> _WHAT THE TASK REQUIRES_
Locate the line containing "H:Y31I near Asp12, Leu50" in the data below. Reproduce it and every following line up to the end, exactly as given.

··········

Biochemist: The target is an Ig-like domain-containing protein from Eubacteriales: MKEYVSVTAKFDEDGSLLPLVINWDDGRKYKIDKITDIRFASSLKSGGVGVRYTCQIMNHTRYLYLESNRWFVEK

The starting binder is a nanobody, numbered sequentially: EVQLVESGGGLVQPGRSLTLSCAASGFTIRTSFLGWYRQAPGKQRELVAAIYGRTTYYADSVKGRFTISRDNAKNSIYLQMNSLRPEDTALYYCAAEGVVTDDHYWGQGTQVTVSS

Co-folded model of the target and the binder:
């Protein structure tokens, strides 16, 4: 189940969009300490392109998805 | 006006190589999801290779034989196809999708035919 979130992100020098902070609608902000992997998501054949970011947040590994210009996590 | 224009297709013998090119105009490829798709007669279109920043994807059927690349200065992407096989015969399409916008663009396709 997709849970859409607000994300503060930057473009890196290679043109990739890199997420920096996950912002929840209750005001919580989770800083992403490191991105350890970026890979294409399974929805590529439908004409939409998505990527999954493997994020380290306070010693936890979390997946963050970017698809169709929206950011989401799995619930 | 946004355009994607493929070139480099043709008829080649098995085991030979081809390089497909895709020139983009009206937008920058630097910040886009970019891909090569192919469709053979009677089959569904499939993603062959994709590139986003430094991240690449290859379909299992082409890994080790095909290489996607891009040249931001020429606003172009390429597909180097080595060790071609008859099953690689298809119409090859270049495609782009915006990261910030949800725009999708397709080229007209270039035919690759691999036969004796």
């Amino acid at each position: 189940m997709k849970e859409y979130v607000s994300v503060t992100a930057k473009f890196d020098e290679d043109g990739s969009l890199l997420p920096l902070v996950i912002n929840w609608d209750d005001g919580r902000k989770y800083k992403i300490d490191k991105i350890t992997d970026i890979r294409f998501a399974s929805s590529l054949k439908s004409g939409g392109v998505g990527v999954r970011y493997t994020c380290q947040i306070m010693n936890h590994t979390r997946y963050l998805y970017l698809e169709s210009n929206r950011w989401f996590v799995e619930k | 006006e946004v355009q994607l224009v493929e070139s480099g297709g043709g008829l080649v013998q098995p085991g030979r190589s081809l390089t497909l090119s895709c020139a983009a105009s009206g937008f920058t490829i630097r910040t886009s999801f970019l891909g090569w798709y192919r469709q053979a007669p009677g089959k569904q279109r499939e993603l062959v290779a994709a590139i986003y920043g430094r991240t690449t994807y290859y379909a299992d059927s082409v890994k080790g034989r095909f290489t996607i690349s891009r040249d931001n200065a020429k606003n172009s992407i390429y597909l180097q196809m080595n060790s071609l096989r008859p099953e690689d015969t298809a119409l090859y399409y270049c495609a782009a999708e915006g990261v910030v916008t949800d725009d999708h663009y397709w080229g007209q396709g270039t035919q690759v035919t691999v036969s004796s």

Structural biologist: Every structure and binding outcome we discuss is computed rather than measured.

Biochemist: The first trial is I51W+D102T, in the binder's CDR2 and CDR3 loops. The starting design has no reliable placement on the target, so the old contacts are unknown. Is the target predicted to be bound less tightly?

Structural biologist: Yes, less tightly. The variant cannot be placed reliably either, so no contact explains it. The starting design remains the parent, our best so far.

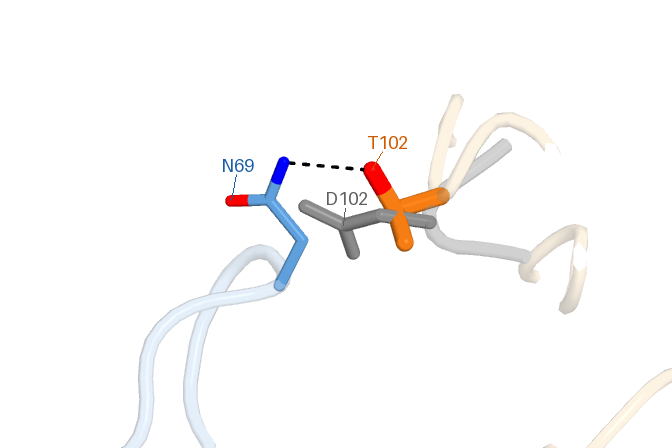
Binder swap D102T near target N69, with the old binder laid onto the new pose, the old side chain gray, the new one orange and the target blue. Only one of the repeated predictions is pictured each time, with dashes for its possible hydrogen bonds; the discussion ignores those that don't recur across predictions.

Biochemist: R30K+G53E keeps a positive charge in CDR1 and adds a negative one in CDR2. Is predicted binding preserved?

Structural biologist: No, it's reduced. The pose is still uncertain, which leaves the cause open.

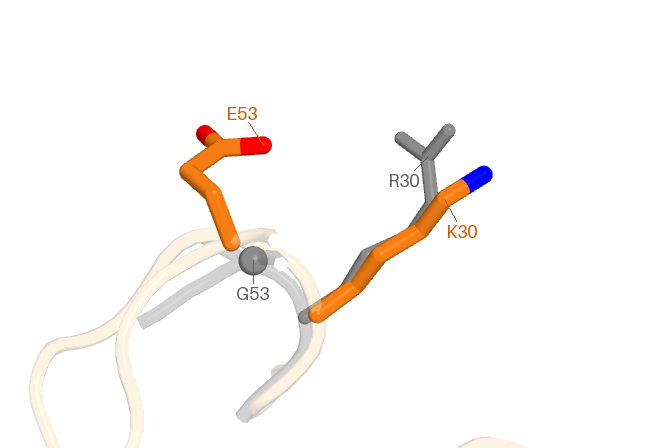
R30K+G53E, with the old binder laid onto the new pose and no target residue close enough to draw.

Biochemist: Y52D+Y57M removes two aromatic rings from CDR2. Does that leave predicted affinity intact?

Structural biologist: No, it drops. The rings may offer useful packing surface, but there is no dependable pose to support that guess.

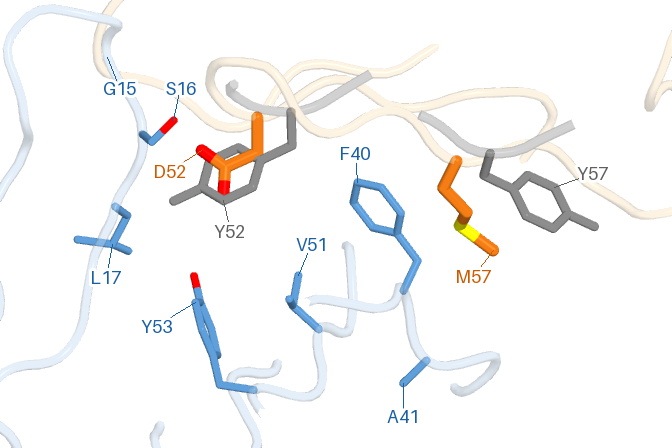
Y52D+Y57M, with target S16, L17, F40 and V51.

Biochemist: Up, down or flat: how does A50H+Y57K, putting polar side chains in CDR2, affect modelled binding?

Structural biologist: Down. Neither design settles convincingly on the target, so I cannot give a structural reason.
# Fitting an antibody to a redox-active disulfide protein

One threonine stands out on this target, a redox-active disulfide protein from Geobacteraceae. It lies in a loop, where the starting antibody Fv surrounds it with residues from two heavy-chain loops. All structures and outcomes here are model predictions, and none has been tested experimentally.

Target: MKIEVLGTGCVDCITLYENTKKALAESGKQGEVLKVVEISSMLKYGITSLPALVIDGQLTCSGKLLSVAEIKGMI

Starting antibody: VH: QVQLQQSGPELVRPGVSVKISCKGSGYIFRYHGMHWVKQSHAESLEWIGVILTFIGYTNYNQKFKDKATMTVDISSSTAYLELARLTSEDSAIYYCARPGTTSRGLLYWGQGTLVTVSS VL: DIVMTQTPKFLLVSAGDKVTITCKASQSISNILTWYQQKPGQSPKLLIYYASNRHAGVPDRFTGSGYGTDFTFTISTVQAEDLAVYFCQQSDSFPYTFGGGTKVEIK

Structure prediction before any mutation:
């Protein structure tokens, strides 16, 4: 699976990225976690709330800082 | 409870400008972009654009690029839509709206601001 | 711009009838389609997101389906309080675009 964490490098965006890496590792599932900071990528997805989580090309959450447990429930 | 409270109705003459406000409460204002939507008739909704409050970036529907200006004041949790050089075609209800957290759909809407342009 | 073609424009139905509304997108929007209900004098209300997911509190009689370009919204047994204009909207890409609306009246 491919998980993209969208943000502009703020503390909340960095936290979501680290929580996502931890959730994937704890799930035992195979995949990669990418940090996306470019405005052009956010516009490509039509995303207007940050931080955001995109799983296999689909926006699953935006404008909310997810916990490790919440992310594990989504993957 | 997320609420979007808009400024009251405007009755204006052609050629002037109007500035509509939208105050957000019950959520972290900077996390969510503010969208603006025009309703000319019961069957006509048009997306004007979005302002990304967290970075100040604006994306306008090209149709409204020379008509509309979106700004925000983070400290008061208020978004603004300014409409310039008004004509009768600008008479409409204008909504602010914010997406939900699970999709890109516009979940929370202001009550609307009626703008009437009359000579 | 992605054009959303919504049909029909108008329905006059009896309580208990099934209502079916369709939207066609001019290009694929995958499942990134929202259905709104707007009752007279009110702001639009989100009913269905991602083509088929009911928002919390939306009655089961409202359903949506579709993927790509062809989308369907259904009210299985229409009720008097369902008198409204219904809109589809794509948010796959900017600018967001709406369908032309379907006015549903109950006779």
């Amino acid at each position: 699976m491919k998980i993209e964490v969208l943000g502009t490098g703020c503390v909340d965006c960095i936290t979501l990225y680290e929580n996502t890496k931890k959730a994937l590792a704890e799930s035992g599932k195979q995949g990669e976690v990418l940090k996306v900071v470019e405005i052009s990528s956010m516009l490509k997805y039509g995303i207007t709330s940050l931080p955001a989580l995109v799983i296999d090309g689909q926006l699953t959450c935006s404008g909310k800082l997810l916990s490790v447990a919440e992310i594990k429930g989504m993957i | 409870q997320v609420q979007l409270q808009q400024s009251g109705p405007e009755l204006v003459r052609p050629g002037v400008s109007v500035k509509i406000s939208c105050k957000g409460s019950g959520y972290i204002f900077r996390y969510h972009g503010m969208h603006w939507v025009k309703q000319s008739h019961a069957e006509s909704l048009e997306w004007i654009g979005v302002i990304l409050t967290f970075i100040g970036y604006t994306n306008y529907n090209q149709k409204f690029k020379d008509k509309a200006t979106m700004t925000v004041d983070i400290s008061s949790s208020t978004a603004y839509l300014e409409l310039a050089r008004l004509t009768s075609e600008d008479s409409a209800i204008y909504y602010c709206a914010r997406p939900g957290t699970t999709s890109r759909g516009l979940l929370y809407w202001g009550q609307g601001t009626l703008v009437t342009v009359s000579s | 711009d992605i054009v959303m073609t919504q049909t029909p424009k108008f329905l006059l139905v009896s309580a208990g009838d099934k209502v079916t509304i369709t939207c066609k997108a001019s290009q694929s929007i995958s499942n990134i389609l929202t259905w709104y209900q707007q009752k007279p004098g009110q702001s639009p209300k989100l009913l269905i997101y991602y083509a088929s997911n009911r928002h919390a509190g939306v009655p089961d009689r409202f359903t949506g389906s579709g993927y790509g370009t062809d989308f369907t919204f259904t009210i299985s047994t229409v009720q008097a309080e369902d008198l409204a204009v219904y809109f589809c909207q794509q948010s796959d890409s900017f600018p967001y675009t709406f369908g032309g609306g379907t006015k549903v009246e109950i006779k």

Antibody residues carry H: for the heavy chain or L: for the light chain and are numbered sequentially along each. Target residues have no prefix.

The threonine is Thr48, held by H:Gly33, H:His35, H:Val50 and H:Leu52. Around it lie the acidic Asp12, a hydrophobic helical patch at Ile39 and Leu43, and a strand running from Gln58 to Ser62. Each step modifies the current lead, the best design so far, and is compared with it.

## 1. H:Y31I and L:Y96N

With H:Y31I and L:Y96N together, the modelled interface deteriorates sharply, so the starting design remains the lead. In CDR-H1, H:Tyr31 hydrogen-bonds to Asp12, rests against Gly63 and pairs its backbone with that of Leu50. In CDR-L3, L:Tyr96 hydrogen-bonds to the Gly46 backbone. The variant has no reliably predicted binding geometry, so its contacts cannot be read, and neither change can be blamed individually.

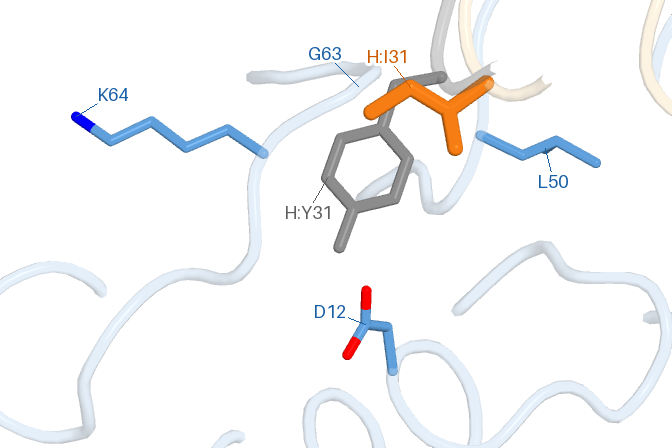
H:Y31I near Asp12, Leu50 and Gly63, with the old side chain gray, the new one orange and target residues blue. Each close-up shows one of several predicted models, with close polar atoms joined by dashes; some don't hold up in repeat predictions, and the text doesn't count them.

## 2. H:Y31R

··········

> _SOLUTION TO THE EXERCISE_
H:Y31I near Asp12, Leu50 and Gly63, with the old side chain gray, the new one orange and target residues blue. Each close-up shows one of several predicted models, with close polar atoms joined by dashes; some don't hold up in repeat predictions, and the text doesn't count them.

## 2. H:Y31R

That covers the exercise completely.